To do: The data that follows is to be copied exactly, with each image removed.

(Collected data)

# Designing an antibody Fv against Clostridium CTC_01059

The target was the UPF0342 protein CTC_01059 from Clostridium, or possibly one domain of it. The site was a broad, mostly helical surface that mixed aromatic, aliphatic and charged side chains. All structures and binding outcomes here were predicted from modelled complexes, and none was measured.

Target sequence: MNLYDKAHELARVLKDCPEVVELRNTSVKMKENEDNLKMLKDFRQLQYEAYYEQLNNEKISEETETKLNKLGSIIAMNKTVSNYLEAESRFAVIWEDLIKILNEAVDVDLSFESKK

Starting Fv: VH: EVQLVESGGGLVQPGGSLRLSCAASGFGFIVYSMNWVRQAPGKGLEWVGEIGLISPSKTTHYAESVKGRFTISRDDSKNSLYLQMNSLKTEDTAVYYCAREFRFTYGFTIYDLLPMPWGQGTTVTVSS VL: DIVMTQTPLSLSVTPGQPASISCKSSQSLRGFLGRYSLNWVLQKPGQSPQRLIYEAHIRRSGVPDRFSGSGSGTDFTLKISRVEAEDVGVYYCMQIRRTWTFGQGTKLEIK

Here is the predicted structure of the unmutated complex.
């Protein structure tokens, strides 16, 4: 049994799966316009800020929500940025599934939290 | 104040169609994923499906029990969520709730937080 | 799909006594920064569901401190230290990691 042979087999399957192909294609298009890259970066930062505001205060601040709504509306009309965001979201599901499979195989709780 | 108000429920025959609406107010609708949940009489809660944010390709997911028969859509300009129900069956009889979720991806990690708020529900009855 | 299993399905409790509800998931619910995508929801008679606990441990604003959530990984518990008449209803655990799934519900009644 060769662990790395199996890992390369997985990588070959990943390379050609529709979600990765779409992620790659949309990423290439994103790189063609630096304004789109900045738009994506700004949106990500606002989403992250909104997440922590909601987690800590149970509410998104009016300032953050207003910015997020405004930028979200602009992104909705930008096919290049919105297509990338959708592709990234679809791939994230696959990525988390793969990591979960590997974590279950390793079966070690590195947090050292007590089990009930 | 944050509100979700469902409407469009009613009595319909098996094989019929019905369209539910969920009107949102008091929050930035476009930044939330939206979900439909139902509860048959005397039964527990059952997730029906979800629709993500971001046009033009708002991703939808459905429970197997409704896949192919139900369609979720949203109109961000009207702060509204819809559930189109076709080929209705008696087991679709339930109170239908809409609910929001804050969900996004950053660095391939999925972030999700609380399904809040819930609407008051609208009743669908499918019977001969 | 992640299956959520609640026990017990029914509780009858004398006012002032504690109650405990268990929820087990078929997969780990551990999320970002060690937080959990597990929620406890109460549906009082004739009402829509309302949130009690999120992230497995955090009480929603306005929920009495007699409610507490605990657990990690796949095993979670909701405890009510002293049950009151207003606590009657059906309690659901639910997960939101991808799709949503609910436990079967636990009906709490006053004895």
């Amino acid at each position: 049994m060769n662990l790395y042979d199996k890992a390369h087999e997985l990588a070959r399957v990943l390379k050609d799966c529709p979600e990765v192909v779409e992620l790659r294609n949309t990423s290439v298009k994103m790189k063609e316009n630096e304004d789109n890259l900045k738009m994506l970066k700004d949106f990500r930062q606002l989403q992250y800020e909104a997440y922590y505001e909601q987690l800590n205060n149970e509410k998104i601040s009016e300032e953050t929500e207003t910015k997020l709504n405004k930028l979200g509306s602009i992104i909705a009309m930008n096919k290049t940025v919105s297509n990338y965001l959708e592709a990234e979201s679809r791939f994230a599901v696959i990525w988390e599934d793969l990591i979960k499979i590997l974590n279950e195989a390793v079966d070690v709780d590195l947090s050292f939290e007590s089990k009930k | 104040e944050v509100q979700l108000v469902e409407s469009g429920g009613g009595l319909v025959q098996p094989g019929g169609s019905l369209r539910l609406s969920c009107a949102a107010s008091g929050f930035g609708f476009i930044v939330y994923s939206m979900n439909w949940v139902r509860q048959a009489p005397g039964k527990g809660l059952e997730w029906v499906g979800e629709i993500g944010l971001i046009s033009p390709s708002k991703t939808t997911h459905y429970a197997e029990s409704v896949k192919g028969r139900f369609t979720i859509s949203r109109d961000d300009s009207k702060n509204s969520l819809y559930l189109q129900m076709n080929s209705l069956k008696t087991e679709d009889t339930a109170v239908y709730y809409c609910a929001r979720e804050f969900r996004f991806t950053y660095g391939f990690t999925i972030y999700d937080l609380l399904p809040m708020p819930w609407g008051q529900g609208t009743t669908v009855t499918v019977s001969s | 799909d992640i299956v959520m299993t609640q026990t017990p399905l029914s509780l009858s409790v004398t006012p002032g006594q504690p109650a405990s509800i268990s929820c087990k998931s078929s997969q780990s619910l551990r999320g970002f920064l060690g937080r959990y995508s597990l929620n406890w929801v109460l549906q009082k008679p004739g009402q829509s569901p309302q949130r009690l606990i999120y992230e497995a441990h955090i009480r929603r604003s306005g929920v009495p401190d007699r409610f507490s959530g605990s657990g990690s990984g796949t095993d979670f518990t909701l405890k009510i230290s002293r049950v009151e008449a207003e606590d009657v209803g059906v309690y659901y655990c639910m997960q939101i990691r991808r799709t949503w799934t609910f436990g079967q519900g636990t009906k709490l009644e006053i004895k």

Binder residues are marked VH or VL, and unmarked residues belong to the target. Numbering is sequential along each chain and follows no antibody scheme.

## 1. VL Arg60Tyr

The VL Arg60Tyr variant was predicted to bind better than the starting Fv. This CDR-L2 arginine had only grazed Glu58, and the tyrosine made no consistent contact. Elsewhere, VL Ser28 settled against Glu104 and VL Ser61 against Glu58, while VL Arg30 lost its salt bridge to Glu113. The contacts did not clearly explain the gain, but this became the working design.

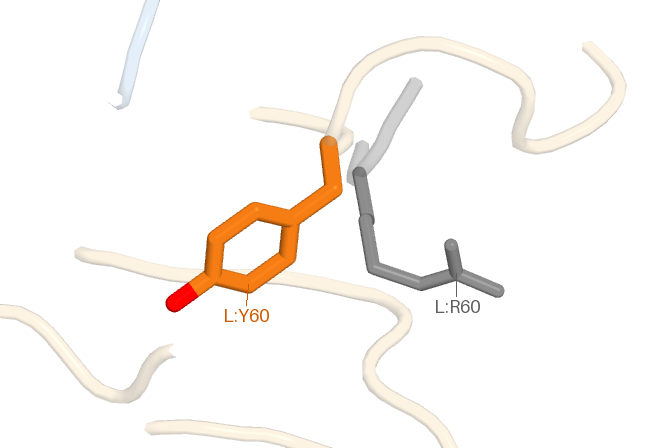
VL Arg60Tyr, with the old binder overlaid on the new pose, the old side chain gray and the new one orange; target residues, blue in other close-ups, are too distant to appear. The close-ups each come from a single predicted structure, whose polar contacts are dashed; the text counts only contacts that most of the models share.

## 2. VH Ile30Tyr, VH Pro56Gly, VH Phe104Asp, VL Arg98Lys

Finished exercise:
# Designing an antibody Fv against Clostridium CTC_01059

The target was the UPF0342 protein CTC_01059 from Clostridium, or possibly one domain of it. The site was a broad, mostly helical surface that mixed aromatic, aliphatic and charged side chains. All structures and binding outcomes here were predicted from modelled complexes, and none was measured.

Target sequence: MNLYDKAHELARVLKDCPEVVELRNTSVKMKENEDNLKMLKDFRQLQYEAYYEQLNNEKISEETETKLNKLGSIIAMNKTVSNYLEAESRFAVIWEDLIKILNEAVDVDLSFESKK

Starting Fv: VH: EVQLVESGGGLVQPGGSLRLSCAASGFGFIVYSMNWVRQAPGKGLEWVGEIGLISPSKTTHYAESVKGRFTISRDDSKNSLYLQMNSLKTEDTAVYYCAREFRFTYGFTIYDLLPMPWGQGTTVTVSS VL: DIVMTQTPLSLSVTPGQPASISCKSSQSLRGFLGRYSLNWVLQKPGQSPQRLIYEAHIRRSGVPDRFSGSGSGTDFTLKISRVEAEDVGVYYCMQIRRTWTFGQGTKLEIK

Here is the predicted structure of the unmutated complex.
């Protein structure tokens, strides 16, 4: 049994799966316009800020929500940025599934939290 | 104040169609994923499906029990969520709730937080 | 799909006594920064569901401190230290990691 042979087999399957192909294609298009890259970066930062505001205060601040709504509306009309965001979201599901499979195989709780 | 108000429920025959609406107010609708949940009489809660944010390709997911028969859509300009129900069956009889979720991806990690708020529900009855 | 299993399905409790509800998931619910995508929801008679606990441990604003959530990984518990008449209803655990799934519900009644 060769662990790395199996890992390369997985990588070959990943390379050609529709979600990765779409992620790659949309990423290439994103790189063609630096304004789109900045738009994506700004949106990500606002989403992250909104997440922590909601987690800590149970509410998104009016300032953050207003910015997020405004930028979200602009992104909705930008096919290049919105297509990338959708592709990234679809791939994230696959990525988390793969990591979960590997974590279950390793079966070690590195947090050292007590089990009930 | 944050509100979700469902409407469009009613009595319909098996094989019929019905369209539910969920009107949102008091929050930035476009930044939330939206979900439909139902509860048959005397039964527990059952997730029906979800629709993500971001046009033009708002991703939808459905429970197997409704896949192919139900369609979720949203109109961000009207702060509204819809559930189109076709080929209705008696087991679709339930109170239908809409609910929001804050969900996004950053660095391939999925972030999700609380399904809040819930609407008051609208009743669908499918019977001969 | 992640299956959520609640026990017990029914509780009858004398006012002032504690109650405990268990929820087990078929997969780990551990999320970002060690937080959990597990929620406890109460549906009082004739009402829509309302949130009690999120992230497995955090009480929603306005929920009495007699409610507490605990657990990690796949095993979670909701405890009510002293049950009151207003606590009657059906309690659901639910997960939101991808799709949503609910436990079967636990009906709490006053004895």
């Amino acid at each position: 049994m060769n662990l790395y042979d199996k890992a390369h087999e997985l990588a070959r399957v990943l390379k050609d799966c529709p979600e990765v192909v779409e992620l790659r294609n949309t990423s290439v298009k994103m790189k063609e316009n630096e304004d789109n890259l900045k738009m994506l970066k700004d949106f990500r930062q606002l989403q992250y800020e909104a997440y922590y505001e909601q987690l800590n205060n149970e509410k998104i601040s009016e300032e953050t929500e207003t910015k997020l709504n405004k930028l979200g509306s602009i992104i909705a009309m930008n096919k290049t940025v919105s297509n990338y965001l959708e592709a990234e979201s679809r791939f994230a599901v696959i990525w988390e599934d793969l990591i979960k499979i590997l974590n279950e195989a390793v079966d070690v709780d590195l947090s050292f939290e007590s089990k009930k | 104040e944050v509100q979700l108000v469902e409407s469009g429920g009613g009595l319909v025959q098996p094989g019929g169609s019905l369209r539910l609406s969920c009107a949102a107010s008091g929050f930035g609708f476009i930044v939330y994923s939206m979900n439909w949940v139902r509860q048959a009489p005397g039964k527990g809660l059952e997730w029906v499906g979800e629709i993500g944010l971001i046009s033009p390709s708002k991703t939808t997911h459905y429970a197997e029990s409704v896949k192919g028969r139900f369609t979720i859509s949203r109109d961000d300009s009207k702060n509204s969520l819809y559930l189109q129900m076709n080929s209705l069956k008696t087991e679709d009889t339930a109170v239908y709730y809409c609910a929001r979720e804050f969900r996004f991806t950053y660095g391939f990690t999925i972030y999700d937080l609380l399904p809040m708020p819930w609407g008051q529900g609208t009743t669908v009855t499918v019977s001969s | 799909d992640i299956v959520m299993t609640q026990t017990p399905l029914s509780l009858s409790v004398t006012p002032g006594q504690p109650a405990s509800i268990s929820c087990k998931s078929s997969q780990s619910l551990r999320g970002f920064l060690g937080r959990y995508s597990l929620n406890w929801v109460l549906q009082k008679p004739g009402q829509s569901p309302q949130r009690l606990i999120y992230e497995a441990h955090i009480r929603r604003s306005g929920v009495p401190d007699r409610f507490s959530g605990s657990g990690s990984g796949t095993d979670f518990t909701l405890k009510i230290s002293r049950v009151e008449a207003e606590d009657v209803g059906v309690y659901y655990c639910m997960q939101i990691r991808r799709t949503w799934t609910f436990g079967q519900g636990t009906k709490l009644e006053i004895k």

Binder residues are marked VH or VL, and unmarked residues belong to the target. Numbering is sequential along each chain and follows no antibody scheme.

## 1. VL Arg60Tyr

The VL Arg60Tyr variant was predicted to bind better than the starting Fv. This CDR-L2 arginine had only grazed Glu58, and the tyrosine made no consistent contact. Elsewhere, VL Ser28 settled against Glu104 and VL Ser61 against Glu58, while VL Arg30 lost its salt bridge to Glu113. The contacts did not clearly explain the gain, but this became the working design.

VL Arg60Tyr, with the old binder overlaid on the new pose, the old side chain gray and the new one orange; target residues, blue in other close-ups, are too distant to appear. The close-ups each come from a single predicted structure, whose polar contacts are dashed; the text counts only contacts that most of the models share.

## 2. VH Ile30Tyr, VH Pro56Gly, VH Phe104Asp, VL Arg98Lys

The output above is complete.